> Work to be completed: Lines of the material that include the string "residues" should be returned.

> Task data:

__________________________________________________

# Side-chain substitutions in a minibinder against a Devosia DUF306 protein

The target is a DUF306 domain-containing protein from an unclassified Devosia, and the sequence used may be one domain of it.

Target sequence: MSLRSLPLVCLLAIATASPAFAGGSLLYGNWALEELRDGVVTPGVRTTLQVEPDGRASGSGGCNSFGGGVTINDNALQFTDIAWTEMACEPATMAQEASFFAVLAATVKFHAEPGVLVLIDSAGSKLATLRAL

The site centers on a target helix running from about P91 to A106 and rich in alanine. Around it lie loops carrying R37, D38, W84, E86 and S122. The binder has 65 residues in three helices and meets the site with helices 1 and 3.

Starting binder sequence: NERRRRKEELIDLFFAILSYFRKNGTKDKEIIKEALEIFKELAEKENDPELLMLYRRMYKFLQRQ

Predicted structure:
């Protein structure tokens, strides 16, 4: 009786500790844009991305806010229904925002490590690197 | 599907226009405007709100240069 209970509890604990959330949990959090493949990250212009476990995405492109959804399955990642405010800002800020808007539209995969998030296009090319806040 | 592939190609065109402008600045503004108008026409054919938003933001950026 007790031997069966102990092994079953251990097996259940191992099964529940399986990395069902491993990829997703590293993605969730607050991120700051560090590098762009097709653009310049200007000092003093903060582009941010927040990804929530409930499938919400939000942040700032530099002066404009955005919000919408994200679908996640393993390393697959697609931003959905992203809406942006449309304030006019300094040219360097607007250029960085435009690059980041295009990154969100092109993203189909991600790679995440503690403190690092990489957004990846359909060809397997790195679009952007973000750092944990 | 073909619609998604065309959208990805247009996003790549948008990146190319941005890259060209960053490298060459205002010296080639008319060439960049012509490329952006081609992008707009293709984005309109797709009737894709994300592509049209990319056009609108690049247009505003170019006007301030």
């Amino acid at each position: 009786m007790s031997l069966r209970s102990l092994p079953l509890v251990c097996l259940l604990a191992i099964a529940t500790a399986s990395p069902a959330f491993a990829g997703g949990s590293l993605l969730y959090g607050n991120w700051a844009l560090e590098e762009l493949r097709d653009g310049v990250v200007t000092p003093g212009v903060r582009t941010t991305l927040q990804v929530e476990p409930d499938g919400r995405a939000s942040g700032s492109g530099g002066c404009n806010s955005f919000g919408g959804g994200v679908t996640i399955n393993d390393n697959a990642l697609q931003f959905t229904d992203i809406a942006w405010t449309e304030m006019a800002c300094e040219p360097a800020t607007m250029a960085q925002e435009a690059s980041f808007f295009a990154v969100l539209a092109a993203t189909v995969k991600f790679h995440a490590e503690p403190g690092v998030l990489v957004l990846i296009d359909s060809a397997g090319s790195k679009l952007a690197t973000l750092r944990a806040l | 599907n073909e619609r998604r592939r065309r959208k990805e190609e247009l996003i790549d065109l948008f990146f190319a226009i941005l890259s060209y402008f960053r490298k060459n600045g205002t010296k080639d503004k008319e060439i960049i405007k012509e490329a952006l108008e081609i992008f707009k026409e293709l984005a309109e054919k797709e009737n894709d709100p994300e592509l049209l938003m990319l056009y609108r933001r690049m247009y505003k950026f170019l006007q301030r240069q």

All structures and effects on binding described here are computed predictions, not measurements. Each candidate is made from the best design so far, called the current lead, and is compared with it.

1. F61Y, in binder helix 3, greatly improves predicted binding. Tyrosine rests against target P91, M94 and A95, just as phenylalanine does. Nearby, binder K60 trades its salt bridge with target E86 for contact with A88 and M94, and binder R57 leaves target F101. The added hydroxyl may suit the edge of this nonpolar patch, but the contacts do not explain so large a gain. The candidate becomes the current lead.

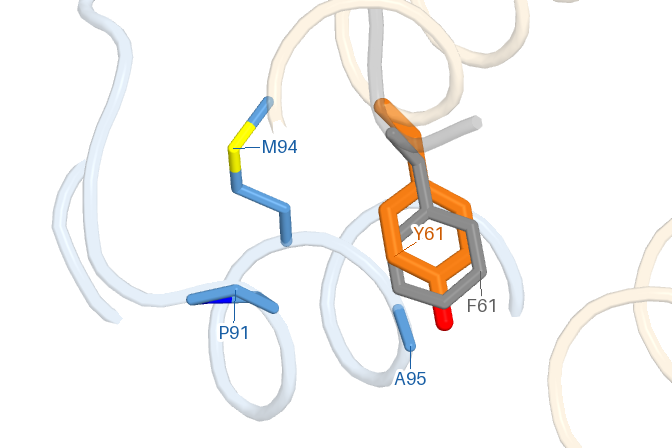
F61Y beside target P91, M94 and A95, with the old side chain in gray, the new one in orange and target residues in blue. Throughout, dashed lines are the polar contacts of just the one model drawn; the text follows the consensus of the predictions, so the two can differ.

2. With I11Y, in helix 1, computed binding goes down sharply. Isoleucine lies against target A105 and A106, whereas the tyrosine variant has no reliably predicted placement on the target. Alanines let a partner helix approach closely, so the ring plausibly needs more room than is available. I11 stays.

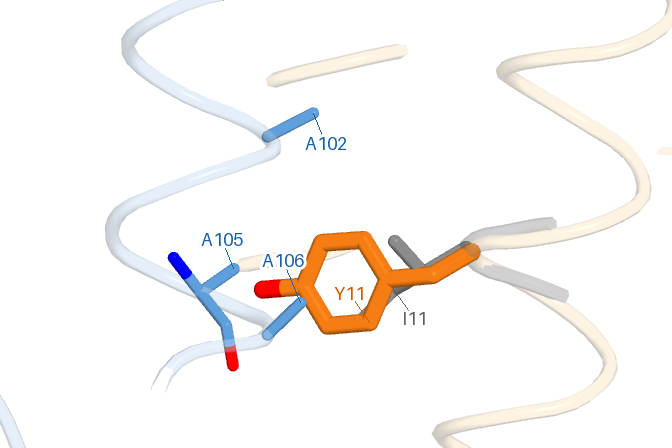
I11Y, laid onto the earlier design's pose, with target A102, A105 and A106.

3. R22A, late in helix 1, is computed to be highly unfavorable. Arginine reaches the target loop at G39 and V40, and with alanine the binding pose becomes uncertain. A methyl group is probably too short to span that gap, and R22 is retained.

__________________________________________________

> Solution for this problem:
The site centers on a target helix running from about P91 to A106 and rich in alanine. Around it lie loops carrying R37, D38, W84, E86 and S122. The binder has 65 residues in three helices and meets the site with helices 1 and 3.
F61Y beside target P91, M94 and A95, with the old side chain in gray, the new one in orange and target residues in blue. Throughout, dashed lines are the polar contacts of just the one model drawn; the text follows the consensus of the predictions, so the two can differ.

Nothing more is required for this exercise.